神戸地裁平成29年12月21日判決,救急隊員の注意義務違反を認め55万円の賠償を命じる(報道)
「神戸地裁の黒田豊裁判長は21日、消防が車内の確認を怠った責任を認め、事務組合に計55万円を支払うよう命じた。」
「判決によると、女性は事故時、後部座席と助手席の間に落ち込んだ状態になった。黒田裁判長は益田広域消防本部の救急隊員2人について「車内を注意深く観察すれば、女性を発見できた可能性が高かった。救命可能性はなかったが、事故直後に死亡していたとまでは認められない」と指摘し、女性本人への慰謝料を認めた。一方、警察官については、先に救急隊が到着していたことなどを理由に請求を退けた。

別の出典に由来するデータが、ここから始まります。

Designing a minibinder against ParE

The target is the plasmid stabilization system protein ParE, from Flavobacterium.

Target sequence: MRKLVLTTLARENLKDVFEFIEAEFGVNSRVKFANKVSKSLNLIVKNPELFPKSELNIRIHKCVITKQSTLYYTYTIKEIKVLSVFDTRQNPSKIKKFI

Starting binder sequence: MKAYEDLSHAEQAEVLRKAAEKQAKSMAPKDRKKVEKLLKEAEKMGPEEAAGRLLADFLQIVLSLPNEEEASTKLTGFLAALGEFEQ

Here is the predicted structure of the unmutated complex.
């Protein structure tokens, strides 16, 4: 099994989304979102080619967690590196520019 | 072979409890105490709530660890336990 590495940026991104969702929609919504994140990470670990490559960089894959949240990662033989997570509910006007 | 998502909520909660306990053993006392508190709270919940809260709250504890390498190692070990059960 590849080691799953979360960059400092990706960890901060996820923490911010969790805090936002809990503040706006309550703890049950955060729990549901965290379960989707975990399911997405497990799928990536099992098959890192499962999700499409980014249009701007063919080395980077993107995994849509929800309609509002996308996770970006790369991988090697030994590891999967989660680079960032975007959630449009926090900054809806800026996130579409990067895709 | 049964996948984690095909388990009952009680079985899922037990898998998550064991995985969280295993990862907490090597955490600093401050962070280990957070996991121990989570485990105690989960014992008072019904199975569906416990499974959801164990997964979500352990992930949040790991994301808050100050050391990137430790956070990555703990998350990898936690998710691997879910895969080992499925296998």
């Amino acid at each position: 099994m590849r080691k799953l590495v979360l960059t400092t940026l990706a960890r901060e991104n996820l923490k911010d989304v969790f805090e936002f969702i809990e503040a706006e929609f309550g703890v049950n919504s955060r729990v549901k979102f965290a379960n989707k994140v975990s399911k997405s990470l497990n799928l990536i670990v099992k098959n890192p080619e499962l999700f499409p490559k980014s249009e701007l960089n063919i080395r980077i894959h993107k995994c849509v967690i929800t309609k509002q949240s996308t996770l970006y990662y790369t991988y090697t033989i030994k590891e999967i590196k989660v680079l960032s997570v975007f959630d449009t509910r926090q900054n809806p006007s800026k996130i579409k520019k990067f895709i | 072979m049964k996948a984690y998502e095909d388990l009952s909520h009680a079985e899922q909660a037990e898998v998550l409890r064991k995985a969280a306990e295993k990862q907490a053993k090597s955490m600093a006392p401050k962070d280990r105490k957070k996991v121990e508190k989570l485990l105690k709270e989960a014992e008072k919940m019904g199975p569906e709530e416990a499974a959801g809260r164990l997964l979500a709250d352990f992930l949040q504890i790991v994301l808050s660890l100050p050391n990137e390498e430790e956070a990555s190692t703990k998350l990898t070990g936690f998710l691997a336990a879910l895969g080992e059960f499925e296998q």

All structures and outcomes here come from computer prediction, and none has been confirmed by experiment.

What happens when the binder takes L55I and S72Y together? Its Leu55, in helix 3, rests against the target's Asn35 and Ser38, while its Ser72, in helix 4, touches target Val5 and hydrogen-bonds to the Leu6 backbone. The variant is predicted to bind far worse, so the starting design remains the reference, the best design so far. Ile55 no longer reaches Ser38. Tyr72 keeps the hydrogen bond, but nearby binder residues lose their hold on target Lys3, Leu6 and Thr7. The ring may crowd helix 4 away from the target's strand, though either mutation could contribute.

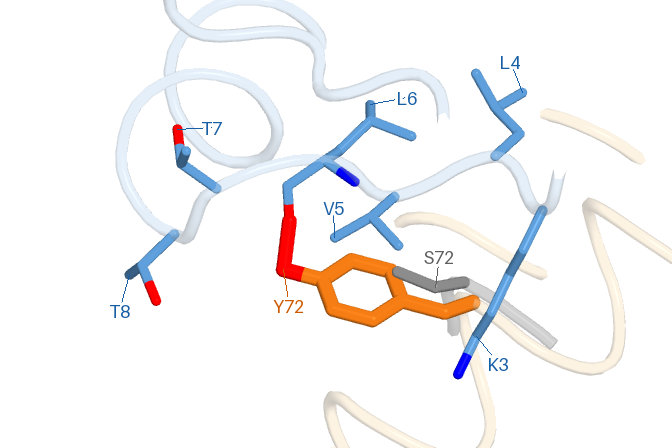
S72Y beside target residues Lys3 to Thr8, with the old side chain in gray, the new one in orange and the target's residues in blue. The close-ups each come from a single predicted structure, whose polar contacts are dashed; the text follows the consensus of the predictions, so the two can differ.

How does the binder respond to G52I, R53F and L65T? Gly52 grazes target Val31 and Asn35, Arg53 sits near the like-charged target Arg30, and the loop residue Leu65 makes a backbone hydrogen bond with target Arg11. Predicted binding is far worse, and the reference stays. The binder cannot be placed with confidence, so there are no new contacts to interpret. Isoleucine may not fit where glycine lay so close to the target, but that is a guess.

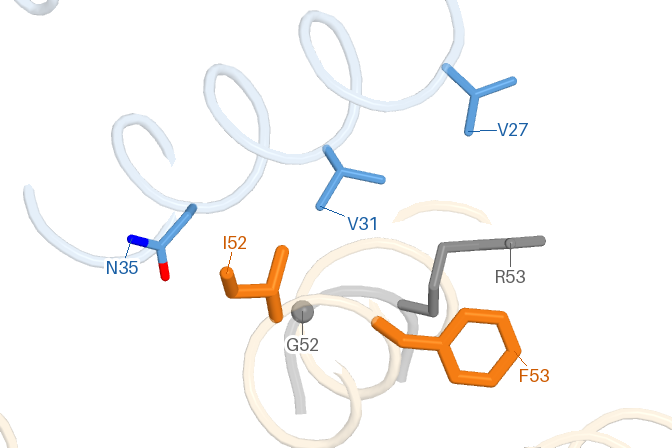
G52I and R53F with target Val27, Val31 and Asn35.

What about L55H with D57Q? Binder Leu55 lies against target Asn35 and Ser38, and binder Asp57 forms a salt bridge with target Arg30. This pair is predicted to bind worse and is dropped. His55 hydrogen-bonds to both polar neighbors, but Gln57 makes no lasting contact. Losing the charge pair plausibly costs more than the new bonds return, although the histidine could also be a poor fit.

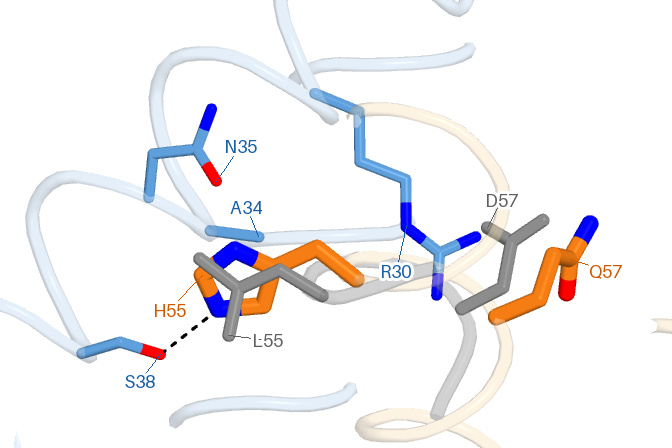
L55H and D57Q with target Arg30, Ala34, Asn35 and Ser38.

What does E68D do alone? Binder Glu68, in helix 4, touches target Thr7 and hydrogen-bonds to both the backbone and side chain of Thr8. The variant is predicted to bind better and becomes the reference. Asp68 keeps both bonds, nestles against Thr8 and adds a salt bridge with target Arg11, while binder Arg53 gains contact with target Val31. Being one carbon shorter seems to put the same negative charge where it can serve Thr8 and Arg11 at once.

」
これは,私が担当したものではありません.
注意義務違反があって,救命可能性がない事案で,賠償を認めた点で注目される判決です.
医療事件では,注意義務違反があっても,救命可能性がない事案では,因果関係が認められないことから,損害賠償が否定されるのが原則です.例外的に,期待権侵害の構成で賠償を認めた下級審判例が複数ありますが,最高裁判所は期待権侵害の構成についてきわめて消極的です.